Over 200 (231) other properties were being leased for a contractual duration of 5 years. This amounts to a total of €23,062,687.64, averaging €95,695.80 per contract and €19,139.16 per lease.
These leased properties are found across 26 different areas in Malta with Sliema and St Julians emerging as the most favourable again, 35% and 21% respectively.
Last year’s figures show that the number of leased properties was over double that of this reporting period. 483 properties were leased by investment clients. Their locations are also as varied as this year’s report.
They didn’t speak to me, they didn’t look at the reports
This year’s report opens with some criticism from the regulator, Mr Carmel DeGabriele. In his foreword to the report, he talks about his disappointment that members of the EU delegation that visited Malta, did not consult with him or look at the previous reporting or frameworks that the IIP use to vet potential citizenship candidates and use the funds.

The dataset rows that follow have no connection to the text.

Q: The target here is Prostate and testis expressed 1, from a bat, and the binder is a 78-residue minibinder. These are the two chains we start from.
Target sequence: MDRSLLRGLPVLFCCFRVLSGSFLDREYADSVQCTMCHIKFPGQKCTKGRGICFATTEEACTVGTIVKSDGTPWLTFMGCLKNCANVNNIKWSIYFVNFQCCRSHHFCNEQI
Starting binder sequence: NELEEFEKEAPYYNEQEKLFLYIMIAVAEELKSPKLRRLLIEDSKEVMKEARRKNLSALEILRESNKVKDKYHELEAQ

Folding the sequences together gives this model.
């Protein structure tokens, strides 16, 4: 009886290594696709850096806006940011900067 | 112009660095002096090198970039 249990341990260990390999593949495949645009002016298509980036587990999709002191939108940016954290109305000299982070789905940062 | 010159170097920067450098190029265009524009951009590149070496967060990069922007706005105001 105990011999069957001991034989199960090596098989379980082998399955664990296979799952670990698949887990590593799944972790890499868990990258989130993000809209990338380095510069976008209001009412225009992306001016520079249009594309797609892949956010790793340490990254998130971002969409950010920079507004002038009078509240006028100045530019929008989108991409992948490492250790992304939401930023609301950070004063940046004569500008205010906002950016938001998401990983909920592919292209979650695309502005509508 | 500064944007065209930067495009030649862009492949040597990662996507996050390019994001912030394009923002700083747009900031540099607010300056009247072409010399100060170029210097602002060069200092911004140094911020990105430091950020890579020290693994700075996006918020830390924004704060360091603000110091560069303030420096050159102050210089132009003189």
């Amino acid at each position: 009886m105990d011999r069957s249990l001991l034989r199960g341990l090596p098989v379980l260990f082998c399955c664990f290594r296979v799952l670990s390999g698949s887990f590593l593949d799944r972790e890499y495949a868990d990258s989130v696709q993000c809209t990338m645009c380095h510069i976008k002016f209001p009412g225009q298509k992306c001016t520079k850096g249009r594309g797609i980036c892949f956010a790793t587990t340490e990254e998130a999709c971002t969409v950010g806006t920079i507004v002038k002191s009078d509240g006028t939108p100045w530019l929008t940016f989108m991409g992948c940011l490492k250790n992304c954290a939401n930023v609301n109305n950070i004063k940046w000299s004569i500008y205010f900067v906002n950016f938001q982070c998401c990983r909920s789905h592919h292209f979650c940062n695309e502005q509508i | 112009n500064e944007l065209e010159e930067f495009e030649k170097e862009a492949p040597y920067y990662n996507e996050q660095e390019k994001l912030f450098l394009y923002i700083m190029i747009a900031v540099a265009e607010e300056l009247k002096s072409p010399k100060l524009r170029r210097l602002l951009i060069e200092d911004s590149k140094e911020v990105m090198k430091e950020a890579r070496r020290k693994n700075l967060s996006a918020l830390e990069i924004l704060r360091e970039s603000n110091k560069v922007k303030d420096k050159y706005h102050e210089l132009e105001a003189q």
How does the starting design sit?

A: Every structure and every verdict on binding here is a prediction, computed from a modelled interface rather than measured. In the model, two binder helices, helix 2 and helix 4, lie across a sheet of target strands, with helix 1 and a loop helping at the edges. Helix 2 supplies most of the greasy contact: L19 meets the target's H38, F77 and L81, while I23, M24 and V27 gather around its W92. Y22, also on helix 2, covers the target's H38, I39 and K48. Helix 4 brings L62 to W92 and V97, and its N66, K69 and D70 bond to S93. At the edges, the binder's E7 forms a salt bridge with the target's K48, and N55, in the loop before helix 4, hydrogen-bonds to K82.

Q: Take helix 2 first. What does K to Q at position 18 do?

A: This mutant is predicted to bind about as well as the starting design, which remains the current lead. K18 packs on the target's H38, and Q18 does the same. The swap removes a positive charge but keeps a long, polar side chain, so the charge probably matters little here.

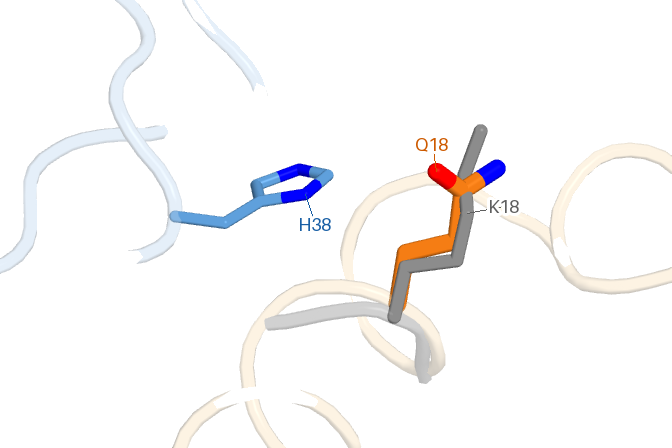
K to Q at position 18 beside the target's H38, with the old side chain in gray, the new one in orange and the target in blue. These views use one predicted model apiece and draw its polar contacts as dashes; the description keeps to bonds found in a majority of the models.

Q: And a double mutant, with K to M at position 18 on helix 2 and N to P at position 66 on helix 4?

He says that, ‘none of the fact-finding missions which came over to Malta from both the European Commission and the European Parliament as well as other institutions that have decided to criticize the running of this Programme have even bothered to request a meeting with the undersigned or any of the members of my Office or seem to have at least carefully studied any of this Office’s past Annual Reports before expressing in one way or another their deep concerns over this Programme.’
He also readdressed the question that the contributions that are paid in through the regulations go towards the country’s improvement.
‘It has already been spelt out that the income which the Government is and will be deriving from this Programme will in the coming months and years play an extremely important role in the country’s infrastructural boom and social development.’